X-Men: Days of Future Past s'y est déjà risqué et ça a plus ou moins tué le bordel parce que ce qui fonctionne dans une série comic parmi 200 autres ne fera que semer le doute sur toutes les futures velléités dramatiques de l’univers Marvel, un peu comme la fameuse saison de Dallas rêvée par JR Ewing pour revenir sur la mort du mythique personnage, une idée cataclysmique en termes d’audience.
Si Avengers Infinity War fonctionne, c’est en partie parce que l’on croit à la possibilité que les héros passent l’arme à gauche. Un retour trop loin dans le passé, en plus d’être trop obvious, annihilerait tout ça car comme le dit si bien Télérama dans sa critique "Pour que la légende vive, il faut qu’elle risque de disparaître" (sans pour autant sombrer dans un systématise à la Star Wars qui a pris le parti de liquider un de ses personnages mythiques par nouveau film).

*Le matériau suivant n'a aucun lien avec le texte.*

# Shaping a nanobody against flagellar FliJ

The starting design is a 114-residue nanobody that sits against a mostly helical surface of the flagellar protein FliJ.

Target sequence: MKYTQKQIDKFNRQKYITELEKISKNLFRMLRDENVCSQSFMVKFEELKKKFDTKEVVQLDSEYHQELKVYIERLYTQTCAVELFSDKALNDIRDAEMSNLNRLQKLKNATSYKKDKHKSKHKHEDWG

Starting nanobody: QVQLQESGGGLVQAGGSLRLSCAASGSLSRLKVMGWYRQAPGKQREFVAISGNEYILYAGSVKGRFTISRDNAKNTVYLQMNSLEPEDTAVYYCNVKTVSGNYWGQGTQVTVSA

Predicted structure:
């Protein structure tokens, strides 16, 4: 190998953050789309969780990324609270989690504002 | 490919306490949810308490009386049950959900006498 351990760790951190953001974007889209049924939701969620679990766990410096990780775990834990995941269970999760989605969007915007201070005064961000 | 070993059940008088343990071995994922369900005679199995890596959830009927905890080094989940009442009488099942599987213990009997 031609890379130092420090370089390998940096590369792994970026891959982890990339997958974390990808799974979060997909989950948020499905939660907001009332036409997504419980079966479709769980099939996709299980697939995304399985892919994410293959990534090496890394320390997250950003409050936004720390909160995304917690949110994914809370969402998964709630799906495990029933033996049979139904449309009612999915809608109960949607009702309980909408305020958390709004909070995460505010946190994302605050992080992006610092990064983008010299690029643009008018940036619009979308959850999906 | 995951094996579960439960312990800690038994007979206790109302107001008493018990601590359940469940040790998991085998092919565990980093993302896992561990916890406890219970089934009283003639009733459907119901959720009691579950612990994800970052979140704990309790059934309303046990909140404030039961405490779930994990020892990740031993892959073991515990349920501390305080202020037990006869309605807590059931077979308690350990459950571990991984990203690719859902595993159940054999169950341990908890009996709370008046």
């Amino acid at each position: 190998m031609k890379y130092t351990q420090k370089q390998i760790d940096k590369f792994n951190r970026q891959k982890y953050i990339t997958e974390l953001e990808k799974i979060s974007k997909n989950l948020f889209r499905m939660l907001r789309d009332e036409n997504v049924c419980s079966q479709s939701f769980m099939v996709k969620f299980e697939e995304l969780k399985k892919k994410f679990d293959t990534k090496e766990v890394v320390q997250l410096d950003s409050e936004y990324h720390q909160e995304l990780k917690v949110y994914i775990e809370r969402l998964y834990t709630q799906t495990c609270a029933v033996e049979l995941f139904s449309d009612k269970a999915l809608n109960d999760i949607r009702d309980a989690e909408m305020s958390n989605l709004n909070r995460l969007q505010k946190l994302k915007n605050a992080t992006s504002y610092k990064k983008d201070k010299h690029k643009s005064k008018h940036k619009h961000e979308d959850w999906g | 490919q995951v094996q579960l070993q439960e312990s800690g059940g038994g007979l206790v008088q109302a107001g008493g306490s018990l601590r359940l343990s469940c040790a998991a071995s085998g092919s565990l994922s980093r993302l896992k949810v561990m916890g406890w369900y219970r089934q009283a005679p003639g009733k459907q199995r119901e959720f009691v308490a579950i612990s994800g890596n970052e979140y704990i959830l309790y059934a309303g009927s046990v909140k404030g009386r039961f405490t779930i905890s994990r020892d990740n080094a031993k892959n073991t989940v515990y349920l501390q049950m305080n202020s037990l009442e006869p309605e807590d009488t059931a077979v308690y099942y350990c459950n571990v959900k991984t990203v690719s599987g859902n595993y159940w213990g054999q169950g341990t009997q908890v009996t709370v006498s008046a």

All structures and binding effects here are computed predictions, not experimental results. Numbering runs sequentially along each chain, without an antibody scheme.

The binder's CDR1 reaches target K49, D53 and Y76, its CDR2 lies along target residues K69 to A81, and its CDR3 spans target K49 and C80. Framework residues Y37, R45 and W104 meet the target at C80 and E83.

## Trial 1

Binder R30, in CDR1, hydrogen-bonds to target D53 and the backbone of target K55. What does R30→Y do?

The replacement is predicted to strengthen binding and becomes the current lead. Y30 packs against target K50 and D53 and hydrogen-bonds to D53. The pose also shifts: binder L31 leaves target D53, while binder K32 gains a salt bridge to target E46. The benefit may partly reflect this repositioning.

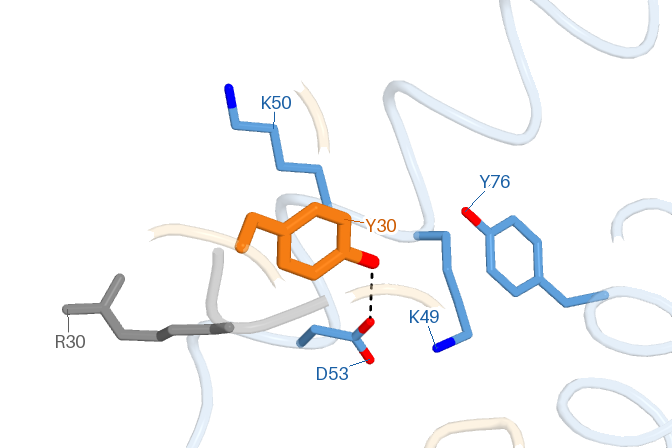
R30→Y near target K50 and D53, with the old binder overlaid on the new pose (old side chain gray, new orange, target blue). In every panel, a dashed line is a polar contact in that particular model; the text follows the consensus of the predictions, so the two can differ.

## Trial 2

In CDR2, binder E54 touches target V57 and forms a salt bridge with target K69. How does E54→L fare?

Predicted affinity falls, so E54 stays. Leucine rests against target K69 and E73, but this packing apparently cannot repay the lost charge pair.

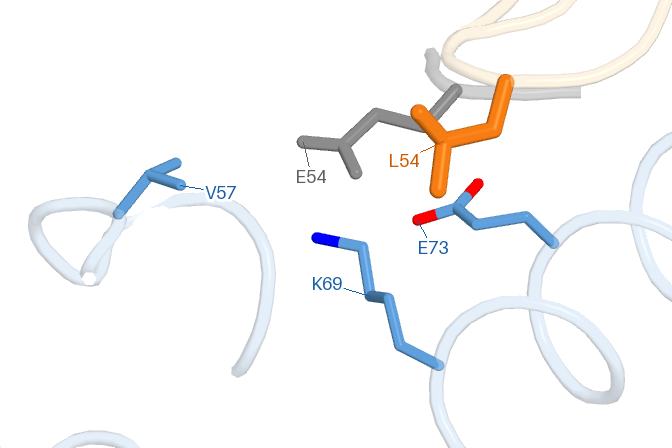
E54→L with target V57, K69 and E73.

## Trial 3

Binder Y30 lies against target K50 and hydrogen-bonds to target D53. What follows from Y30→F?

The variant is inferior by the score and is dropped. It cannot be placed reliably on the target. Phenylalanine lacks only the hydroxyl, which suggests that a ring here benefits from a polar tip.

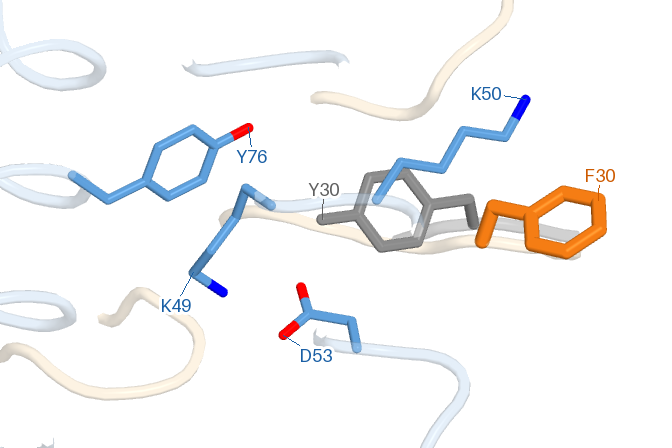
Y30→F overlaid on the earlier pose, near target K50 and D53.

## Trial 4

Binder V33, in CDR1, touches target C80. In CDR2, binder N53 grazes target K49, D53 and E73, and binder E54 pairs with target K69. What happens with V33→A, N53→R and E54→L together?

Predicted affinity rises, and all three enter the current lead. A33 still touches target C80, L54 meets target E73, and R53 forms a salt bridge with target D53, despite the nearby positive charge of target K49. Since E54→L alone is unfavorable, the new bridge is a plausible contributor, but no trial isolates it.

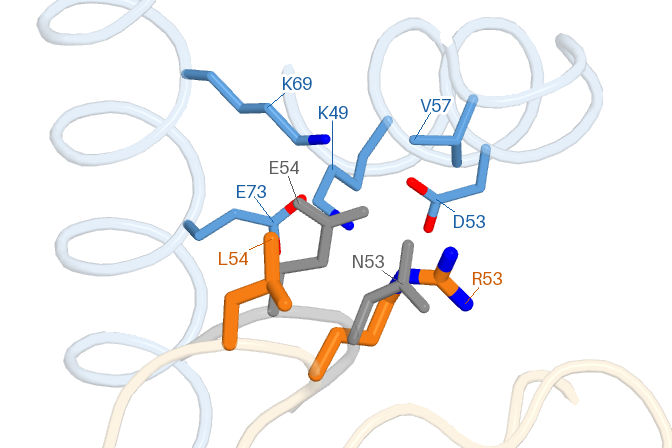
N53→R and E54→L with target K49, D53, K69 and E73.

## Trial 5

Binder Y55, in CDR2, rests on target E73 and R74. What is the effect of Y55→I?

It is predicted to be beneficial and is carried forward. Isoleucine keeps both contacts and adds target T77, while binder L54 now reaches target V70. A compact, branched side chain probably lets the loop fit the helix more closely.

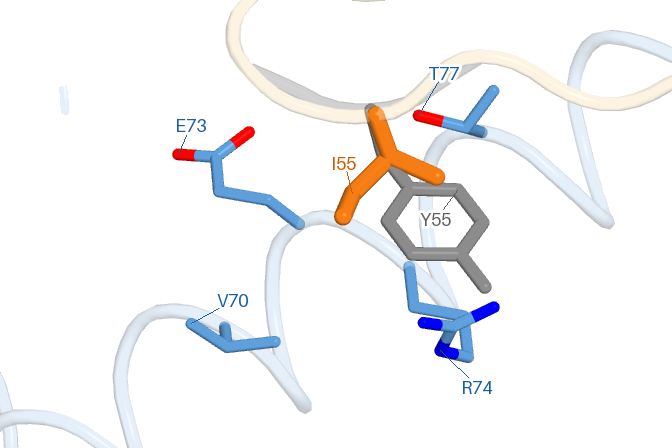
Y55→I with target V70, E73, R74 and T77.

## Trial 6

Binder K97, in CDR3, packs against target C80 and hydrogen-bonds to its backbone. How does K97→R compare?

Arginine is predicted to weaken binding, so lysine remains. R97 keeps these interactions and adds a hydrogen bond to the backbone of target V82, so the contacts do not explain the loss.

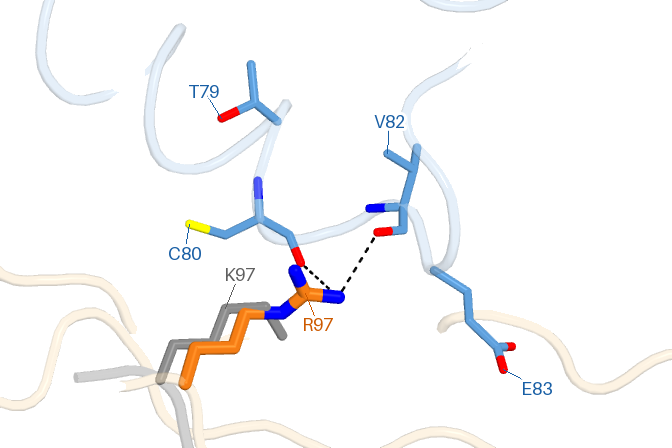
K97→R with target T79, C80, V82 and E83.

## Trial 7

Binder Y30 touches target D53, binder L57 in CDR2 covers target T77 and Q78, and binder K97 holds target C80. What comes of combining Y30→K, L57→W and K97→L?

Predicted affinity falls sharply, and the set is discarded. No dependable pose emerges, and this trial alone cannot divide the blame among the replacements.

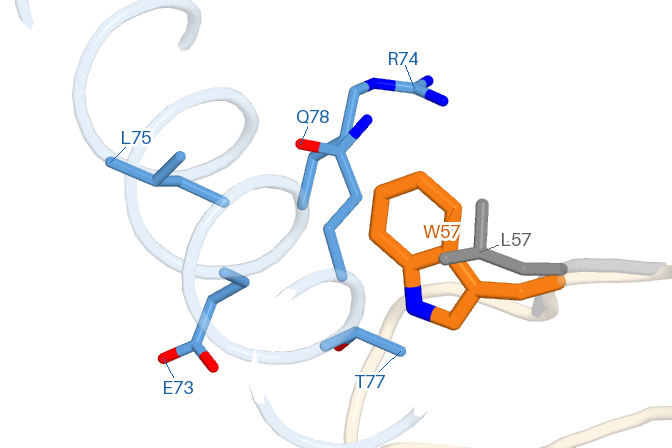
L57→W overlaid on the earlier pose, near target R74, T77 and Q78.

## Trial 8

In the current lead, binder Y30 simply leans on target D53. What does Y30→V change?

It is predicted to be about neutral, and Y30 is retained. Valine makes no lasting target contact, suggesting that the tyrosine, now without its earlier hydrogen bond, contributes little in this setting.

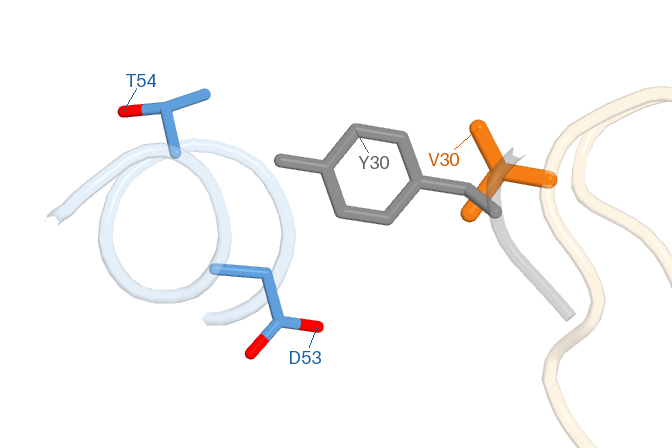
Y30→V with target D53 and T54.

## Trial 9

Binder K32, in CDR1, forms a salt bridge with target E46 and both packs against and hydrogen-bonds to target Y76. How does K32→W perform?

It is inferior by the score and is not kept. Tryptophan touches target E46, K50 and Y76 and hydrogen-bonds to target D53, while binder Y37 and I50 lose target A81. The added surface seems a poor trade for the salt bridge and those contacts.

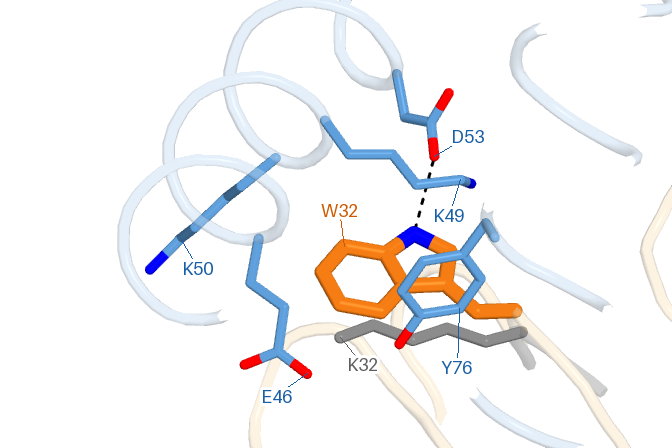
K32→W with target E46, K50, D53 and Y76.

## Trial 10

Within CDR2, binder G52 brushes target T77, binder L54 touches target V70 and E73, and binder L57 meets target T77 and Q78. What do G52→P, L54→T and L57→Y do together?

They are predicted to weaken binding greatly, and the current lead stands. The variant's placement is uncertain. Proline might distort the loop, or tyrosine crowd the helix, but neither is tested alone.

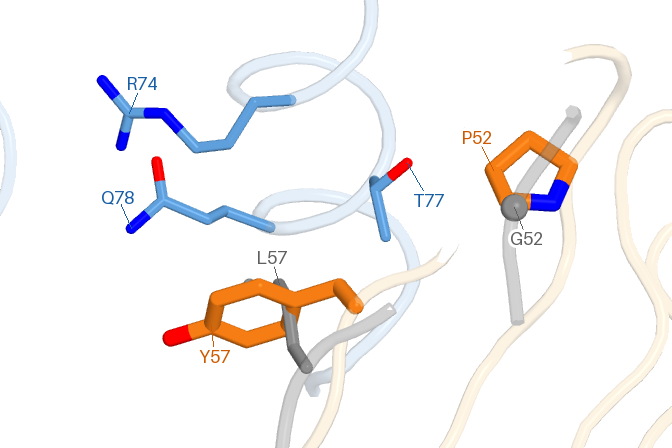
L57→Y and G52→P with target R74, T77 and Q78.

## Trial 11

Mais trêve de spéculations et de paris, c’est pas la Coupe du Monde, on est pas sur Betclic et y’a pas d'oseille à prendre.


Jusqu’à cette fin, tout roulait donc comme sur des roulettes malgré quelques maladresses ou raccourcis un peu faciles, le film trouvant le parfait point d’équilibre entre anciens et nouveaux persos, humour et émotion, action et progrès de l’intrigue.


Ainsi, le jeu de miroirs entre Tony Stark et Dr Strange fonctionne bien, les Gardiens de la Galaxie, Drax en tête, et Thor assurent le quota de pauses zygomatiques du film et les scènes d’action, lisibles et bien troussées, sont au service des enjeux narratifs de l’ensemble.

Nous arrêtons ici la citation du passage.